The Dread Vaccine

I had chicken pox as a child when I was five or six. Then I had it again at twenty-three and it was terrible. It lasted for almost ten days with a high fever and pustules. I thought I’d be scarred for life. The doctor I saw said I might be, but fortunately he was wrong. I had the original shingles vaccine a few years ago but I knew it was only partly effective. There fore when shingrix came out, I was eager to have it.

The first shot made my left arm a bit sore for two days but that was all. That was in May. I had the second shot this week. My arm got untouchable sore quickly. Then by supper time, I had severe chills. We were picnicking in the gazebo – I’d made curried chicken salad and tzatziki more slowly than usual. It was 84 degrees and I was freezing. I couldn’t eat. All I wanted was liquid.

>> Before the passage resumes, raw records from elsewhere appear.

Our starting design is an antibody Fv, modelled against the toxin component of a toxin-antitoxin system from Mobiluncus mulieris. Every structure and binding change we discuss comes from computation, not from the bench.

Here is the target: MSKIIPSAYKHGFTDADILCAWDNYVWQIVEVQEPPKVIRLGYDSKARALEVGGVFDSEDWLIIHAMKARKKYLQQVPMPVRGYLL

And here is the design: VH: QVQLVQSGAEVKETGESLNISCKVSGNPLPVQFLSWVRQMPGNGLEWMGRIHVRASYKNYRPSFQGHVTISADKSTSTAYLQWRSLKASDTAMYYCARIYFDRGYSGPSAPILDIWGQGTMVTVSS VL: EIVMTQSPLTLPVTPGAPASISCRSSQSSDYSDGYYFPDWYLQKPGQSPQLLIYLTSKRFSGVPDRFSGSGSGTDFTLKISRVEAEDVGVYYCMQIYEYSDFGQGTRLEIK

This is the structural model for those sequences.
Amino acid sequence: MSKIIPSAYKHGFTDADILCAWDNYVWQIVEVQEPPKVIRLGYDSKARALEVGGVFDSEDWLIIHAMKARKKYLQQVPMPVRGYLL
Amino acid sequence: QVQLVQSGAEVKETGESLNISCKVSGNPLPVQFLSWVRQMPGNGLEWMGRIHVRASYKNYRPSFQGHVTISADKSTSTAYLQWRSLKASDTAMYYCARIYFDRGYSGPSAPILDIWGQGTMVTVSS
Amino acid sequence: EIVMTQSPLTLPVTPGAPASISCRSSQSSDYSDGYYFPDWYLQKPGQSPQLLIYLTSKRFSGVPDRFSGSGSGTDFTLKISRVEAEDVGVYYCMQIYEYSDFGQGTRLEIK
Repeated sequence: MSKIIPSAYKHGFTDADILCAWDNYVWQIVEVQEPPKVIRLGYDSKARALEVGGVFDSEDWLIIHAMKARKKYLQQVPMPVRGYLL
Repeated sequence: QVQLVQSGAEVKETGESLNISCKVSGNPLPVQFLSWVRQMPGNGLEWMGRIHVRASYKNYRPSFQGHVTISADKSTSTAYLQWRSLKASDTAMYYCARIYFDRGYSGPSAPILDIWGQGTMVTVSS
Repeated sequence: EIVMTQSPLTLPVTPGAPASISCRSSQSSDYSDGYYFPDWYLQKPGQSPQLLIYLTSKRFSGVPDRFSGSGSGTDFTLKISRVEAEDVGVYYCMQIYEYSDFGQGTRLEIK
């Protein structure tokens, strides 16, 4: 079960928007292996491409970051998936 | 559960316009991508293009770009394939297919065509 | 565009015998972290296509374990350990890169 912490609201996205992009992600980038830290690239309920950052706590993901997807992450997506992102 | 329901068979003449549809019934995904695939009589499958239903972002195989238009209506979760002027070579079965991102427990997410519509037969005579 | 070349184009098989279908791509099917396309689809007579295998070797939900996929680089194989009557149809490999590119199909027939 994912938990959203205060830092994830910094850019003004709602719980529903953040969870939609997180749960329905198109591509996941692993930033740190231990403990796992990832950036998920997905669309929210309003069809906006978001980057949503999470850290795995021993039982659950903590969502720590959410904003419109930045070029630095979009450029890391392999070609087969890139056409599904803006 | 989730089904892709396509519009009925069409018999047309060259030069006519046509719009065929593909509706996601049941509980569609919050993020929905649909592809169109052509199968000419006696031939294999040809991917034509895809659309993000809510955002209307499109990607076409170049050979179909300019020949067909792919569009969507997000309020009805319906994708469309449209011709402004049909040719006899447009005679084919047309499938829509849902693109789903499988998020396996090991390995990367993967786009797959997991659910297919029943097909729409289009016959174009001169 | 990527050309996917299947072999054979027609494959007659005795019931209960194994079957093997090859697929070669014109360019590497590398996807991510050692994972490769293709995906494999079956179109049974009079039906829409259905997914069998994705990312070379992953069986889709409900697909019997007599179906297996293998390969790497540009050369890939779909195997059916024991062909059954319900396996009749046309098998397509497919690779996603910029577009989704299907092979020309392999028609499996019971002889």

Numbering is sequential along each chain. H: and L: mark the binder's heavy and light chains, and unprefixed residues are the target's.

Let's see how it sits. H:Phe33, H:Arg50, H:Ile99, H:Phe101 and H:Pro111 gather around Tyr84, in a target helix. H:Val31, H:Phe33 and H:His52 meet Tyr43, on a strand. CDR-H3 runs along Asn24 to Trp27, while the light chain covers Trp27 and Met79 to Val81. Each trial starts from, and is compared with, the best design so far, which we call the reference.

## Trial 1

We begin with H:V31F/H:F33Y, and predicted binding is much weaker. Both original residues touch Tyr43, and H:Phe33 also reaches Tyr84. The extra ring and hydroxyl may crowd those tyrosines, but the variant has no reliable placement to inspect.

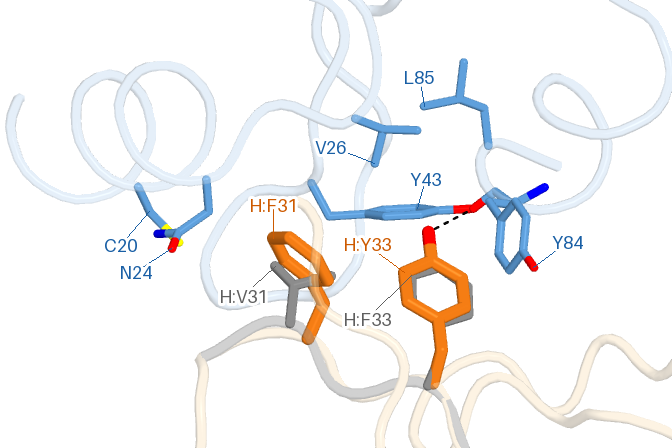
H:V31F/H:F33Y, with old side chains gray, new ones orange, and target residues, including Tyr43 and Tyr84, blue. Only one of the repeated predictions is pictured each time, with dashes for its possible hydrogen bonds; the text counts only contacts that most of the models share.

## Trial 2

I didn’t sleep much that night. I got up and was weak, shivering, so sore I couldn’t lift my arm; my neck, my head, my shoulders all hurt. I couldn’t eat. I was too weak to do anything useful and so stiff I had trouble walking even with a cane. I went out to lunch with my friend Janet but couldn’t eat. Just consumed liquid.

By suppertime I could eat some soup I’d made before I had the shot – James Beards’ zucchini soup with avocado. Not much but the most I’d been able to put in me. By nine o’clock I could feel the heat and no longer shivered. I let go of the fake fur blanket I had been using to the great pleasure of the cats, who said, Finally you have fur. A big improvement. They kept getting on me and doing that kneading action that says Mommy, Mommy, Mommy. I slept well. Thursday morning I was almost normal and back to work. I’m still glad I had the vaccine. I remember Grace Paley telling me how painful shingles was, how it was driving her crazy. She had it bad and for quite a long time. My friend and assistant Dale had it this year but he caught it immediately and it didn’t last long, although it was painful enough.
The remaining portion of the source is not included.